Collaboration equals innovation
In Europe, meanwhile, Hiden’s eagerness to learn from its customers is equally prominent – perhaps most notably CERN’s vacuum, surfaces and coatings group. With operational responsibility for the particle physics laboratory’s extensive vacuum infrastructure, this team of more than 60 scientists and engineers also manages a network of 200+ RGAs across the CERN site in Geneva – approximately a quarter of those analysers being supplied by Hiden.
There are three main applications for RGAs at CERN: commissioning of UHV/XHV systems in the laboratory’s particle accelerators and detectors – monitoring of possible contamination or leaks, for example, between experimental runs of the LHC; pass/fail acceptance testing of vacuum components and subsystems – collimators, magnets, pumps and the like – prior to deployment in the accelerators and detectors; and a range of offline R&D activities, including low-temperature UHV/XHV characterization and desorption studies of advanced engineering materials.
“What we appreciate from Hiden is their responsiveness – we always get a quick answer on any after-sales issues regarding hardware or software,” explains Sophie Meunier, senior vacuum engineer with responsibility for RGA technologies at CERN. “They know their products inside out,” she adds, “because they handle all aspects of the manufacturing and software development in-house.”
That forensic product know-how and attention to detail proved to be essential in addressing CERN’s stringent outgassing requirements for its UHV/XHV systems – and in particular the hydrogen outgassing rate of the RGA ion source (which must be less than 1×10−8 mbar·l/s two hours after switch-on). “The outgassing rate of the ion source is a critical success factor in RGAs destined for UHV/XHV applications,” explains Meunier. “In simple terms, we want to measure the partial pressure of our UHV/XHV systems – not the outgassing of the RGA ion source.”
Achieving this figure of merit – and delivering an ion-source solution that meets CERN’s RGA specifications for the long term – was very much a collaborative endeavour between customer and vendor. The joint testing and optimization effort addressed the ion-source components, enhanced source geometries and evaluation of materials compatible with vacuum-firing to 900 °C. All of which ultimately enabled Hiden to implement its own custom manufacturing set-up, pretreating RGAs with specialist cleaning, vacuum-firing and bakeout procedures prior to deployment at CERN.

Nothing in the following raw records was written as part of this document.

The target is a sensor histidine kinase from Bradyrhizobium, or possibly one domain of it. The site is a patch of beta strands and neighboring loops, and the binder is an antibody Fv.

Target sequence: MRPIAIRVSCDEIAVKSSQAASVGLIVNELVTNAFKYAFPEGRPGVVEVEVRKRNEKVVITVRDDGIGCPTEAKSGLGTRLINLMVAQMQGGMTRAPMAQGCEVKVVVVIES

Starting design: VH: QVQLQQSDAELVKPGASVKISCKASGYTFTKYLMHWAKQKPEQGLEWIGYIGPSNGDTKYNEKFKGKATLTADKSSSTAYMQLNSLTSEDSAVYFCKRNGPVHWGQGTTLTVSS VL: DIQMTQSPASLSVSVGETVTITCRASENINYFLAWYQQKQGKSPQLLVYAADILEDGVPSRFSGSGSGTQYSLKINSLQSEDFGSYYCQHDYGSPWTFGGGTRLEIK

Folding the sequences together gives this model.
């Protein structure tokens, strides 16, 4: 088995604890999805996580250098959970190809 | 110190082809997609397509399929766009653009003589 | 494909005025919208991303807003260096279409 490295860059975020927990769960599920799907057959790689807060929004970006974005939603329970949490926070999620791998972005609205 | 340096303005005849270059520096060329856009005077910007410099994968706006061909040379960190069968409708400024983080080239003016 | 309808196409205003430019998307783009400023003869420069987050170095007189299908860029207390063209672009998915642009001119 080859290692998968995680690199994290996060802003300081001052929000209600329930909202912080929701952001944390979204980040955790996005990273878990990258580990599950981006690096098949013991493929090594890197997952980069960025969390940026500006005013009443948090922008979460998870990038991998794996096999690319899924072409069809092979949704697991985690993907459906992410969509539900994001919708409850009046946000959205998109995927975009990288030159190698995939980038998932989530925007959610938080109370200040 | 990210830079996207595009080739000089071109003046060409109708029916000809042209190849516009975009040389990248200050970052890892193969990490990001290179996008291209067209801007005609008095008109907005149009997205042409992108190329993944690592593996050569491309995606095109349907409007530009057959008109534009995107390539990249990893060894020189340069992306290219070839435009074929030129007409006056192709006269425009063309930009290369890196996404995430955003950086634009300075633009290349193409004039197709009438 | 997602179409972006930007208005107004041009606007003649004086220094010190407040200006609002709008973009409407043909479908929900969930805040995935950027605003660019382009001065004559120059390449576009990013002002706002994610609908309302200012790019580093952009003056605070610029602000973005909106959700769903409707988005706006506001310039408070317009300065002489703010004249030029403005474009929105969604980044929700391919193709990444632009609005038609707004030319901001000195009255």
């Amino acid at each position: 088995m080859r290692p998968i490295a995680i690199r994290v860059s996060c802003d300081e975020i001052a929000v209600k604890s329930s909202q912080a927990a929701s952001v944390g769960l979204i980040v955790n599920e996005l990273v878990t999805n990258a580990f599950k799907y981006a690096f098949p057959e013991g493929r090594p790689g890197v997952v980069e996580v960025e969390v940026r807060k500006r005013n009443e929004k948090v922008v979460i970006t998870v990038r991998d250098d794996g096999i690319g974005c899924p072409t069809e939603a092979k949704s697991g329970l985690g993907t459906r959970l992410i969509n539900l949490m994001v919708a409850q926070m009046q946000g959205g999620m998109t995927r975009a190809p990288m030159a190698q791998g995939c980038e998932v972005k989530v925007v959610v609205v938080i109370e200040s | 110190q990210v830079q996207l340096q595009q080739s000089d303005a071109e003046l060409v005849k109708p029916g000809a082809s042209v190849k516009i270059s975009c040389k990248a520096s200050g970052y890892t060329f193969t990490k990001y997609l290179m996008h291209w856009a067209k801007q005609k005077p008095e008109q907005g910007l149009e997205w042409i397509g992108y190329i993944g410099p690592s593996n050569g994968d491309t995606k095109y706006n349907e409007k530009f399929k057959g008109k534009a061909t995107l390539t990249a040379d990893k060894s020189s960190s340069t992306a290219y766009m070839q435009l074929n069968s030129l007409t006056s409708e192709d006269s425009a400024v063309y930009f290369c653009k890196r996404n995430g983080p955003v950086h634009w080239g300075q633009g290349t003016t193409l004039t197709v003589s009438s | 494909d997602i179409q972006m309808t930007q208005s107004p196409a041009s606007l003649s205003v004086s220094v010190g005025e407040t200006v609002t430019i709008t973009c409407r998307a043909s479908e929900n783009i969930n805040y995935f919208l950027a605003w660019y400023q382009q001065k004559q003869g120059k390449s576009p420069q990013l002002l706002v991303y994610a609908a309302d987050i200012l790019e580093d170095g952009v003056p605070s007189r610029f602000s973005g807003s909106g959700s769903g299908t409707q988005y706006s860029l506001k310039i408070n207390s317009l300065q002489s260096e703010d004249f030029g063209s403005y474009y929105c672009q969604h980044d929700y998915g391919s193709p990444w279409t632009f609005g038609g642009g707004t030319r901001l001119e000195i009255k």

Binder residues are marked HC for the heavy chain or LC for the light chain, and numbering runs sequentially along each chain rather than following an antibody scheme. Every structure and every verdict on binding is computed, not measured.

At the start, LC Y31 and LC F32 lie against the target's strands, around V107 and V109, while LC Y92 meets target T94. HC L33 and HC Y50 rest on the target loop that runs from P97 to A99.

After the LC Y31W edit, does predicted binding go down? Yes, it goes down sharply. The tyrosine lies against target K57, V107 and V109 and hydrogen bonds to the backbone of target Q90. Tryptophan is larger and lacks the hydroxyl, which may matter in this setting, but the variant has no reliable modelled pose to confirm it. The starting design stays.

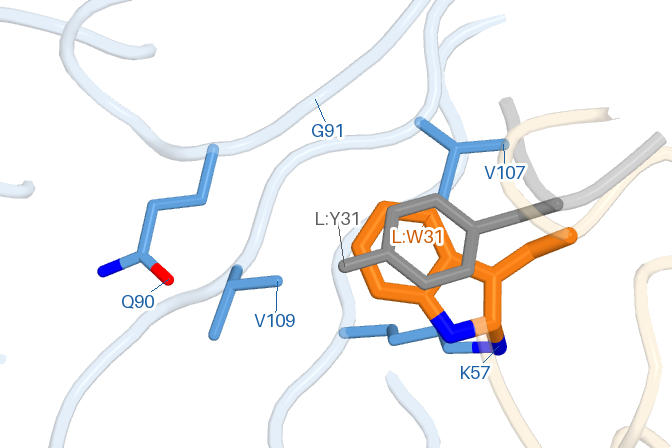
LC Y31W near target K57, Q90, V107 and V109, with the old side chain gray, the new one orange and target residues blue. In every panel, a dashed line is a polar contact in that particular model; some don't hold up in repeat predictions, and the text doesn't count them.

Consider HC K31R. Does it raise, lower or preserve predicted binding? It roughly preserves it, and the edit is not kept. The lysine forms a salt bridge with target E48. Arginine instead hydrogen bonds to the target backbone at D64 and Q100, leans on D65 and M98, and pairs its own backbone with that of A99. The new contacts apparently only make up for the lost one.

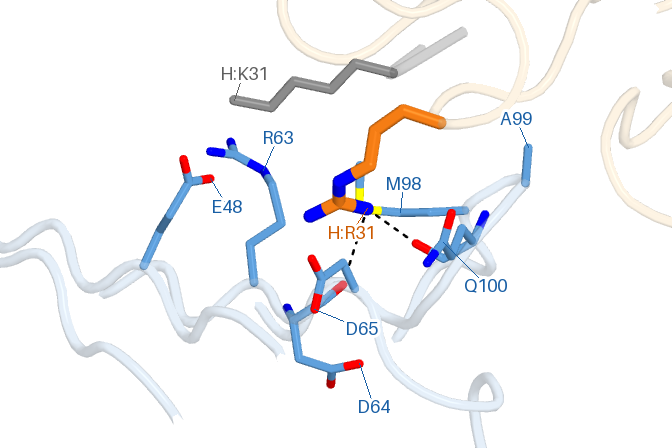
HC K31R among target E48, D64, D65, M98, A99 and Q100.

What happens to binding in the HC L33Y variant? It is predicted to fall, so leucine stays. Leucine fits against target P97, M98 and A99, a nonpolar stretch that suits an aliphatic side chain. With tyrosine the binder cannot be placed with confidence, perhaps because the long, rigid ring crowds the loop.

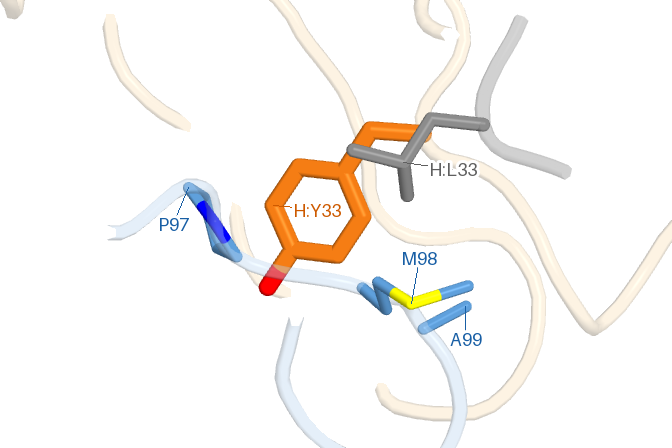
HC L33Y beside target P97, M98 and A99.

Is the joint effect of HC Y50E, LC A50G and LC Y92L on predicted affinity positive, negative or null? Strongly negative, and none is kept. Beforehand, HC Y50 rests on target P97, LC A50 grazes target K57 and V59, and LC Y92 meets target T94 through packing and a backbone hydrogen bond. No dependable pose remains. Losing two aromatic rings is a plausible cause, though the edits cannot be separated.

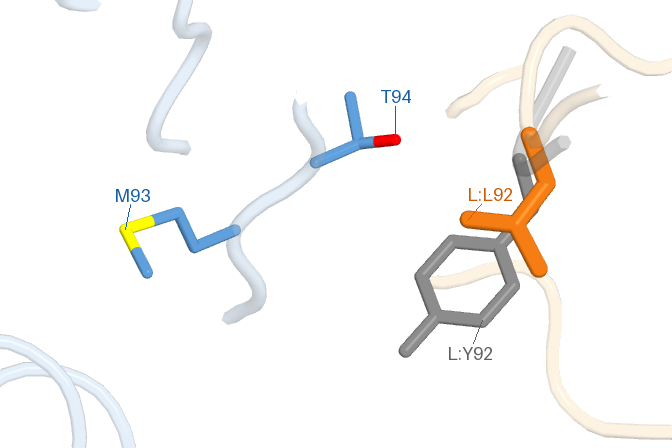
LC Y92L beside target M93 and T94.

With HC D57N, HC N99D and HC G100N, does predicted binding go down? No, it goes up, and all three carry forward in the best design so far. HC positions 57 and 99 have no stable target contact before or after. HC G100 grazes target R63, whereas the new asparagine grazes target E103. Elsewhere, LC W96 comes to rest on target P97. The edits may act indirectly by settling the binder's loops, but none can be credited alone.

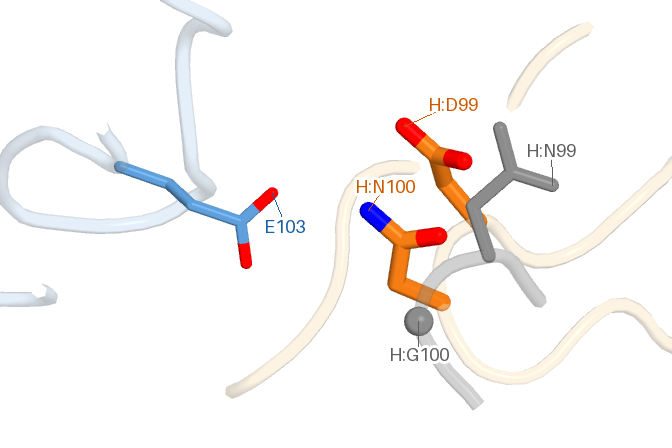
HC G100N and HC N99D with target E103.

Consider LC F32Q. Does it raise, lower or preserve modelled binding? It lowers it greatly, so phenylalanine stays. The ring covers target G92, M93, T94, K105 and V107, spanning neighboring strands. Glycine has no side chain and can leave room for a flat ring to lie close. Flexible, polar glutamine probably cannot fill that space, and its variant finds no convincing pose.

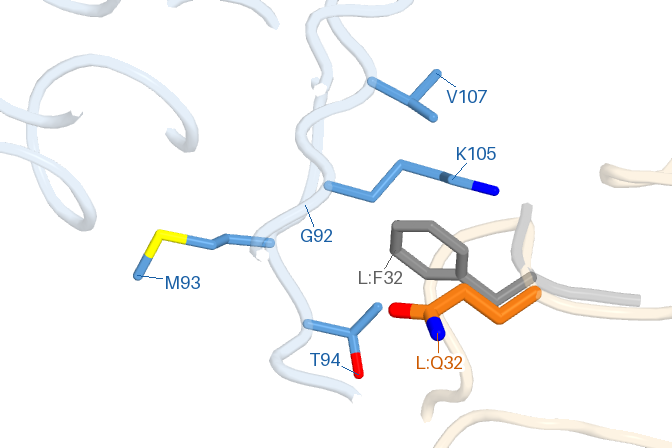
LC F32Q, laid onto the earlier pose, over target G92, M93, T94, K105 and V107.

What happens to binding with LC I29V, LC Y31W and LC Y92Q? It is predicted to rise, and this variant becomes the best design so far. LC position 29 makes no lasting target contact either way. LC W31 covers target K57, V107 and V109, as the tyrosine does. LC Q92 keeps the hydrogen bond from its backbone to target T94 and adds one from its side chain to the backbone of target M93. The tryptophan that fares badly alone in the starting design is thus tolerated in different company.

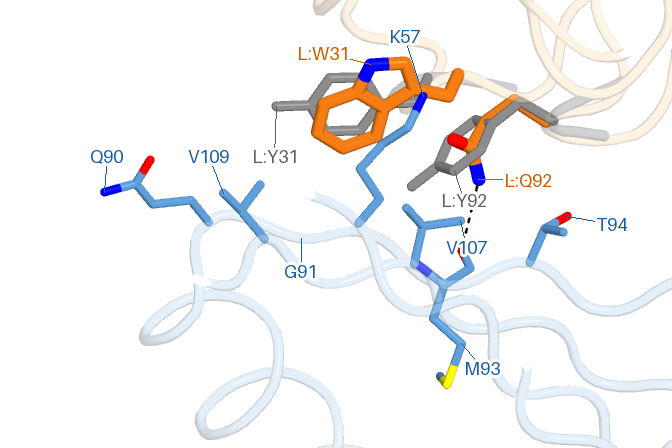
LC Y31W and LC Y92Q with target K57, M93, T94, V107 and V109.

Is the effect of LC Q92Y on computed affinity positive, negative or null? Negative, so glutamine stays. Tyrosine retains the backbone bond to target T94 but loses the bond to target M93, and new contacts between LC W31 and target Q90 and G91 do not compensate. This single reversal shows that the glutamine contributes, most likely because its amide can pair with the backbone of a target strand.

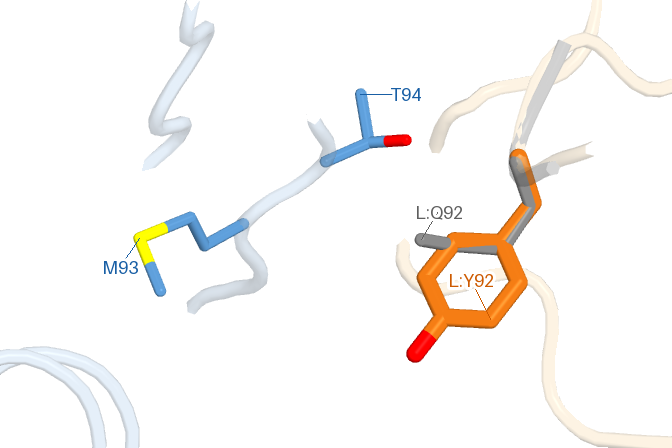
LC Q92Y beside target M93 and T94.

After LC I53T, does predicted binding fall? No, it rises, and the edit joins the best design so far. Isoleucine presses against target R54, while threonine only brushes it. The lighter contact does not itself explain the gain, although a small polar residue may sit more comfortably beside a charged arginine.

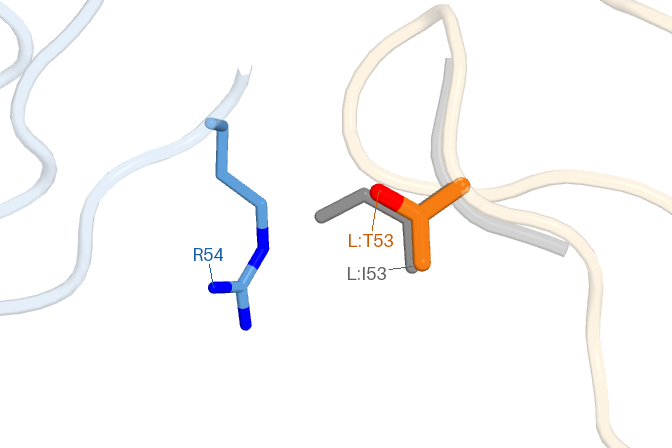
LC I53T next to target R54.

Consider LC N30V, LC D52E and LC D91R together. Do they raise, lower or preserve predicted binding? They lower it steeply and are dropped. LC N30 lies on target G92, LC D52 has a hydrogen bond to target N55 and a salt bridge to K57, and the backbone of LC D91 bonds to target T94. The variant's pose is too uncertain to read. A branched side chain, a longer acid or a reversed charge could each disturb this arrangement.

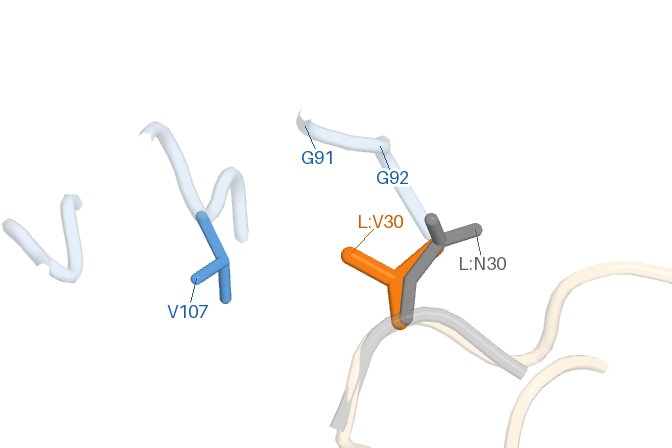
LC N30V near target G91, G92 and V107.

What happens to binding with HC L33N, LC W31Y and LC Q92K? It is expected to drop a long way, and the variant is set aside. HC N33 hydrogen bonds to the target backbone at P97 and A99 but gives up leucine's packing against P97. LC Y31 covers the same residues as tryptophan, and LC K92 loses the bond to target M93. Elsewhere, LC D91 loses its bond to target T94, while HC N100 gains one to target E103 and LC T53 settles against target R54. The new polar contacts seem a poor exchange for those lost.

That customer-centric approach also informs Hiden’s software development. Consider the RGA user interface and data visualization. Meunier and her colleagues at CERN have a requirement for the laboratory’s RGAs to provide a read-out of ion current as the primary measurand (rather than pressure, which requires a conversion factor). “When we asked, Hiden delivered, incorporating our request into the latest version of its RGA software MASsoft Professional,” Meunier notes. What’s more, MASsoft provides additional flexibility for big-science end-users by allowing instrument control via USB 2.0, RS232 or Ethernet data protocols.
Hardware and software innovation notwithstanding, Hiden’s RGAs must also measure up against another unforgiving benchmark – reliability – if they are to enable big-science facilities to minimize vacuum downtime and ultimately reduce their operating costs. “Reliability and longevity are non-negotiable,” Hatton concludes. “That’s why, as well as a three-year warranty, all our products are supported by a lifetime application support guarantee. Worth noting also that we continue to support the first instruments that we manufactured over 35 years ago.”
Small details, it seems, really do go a long way in big science.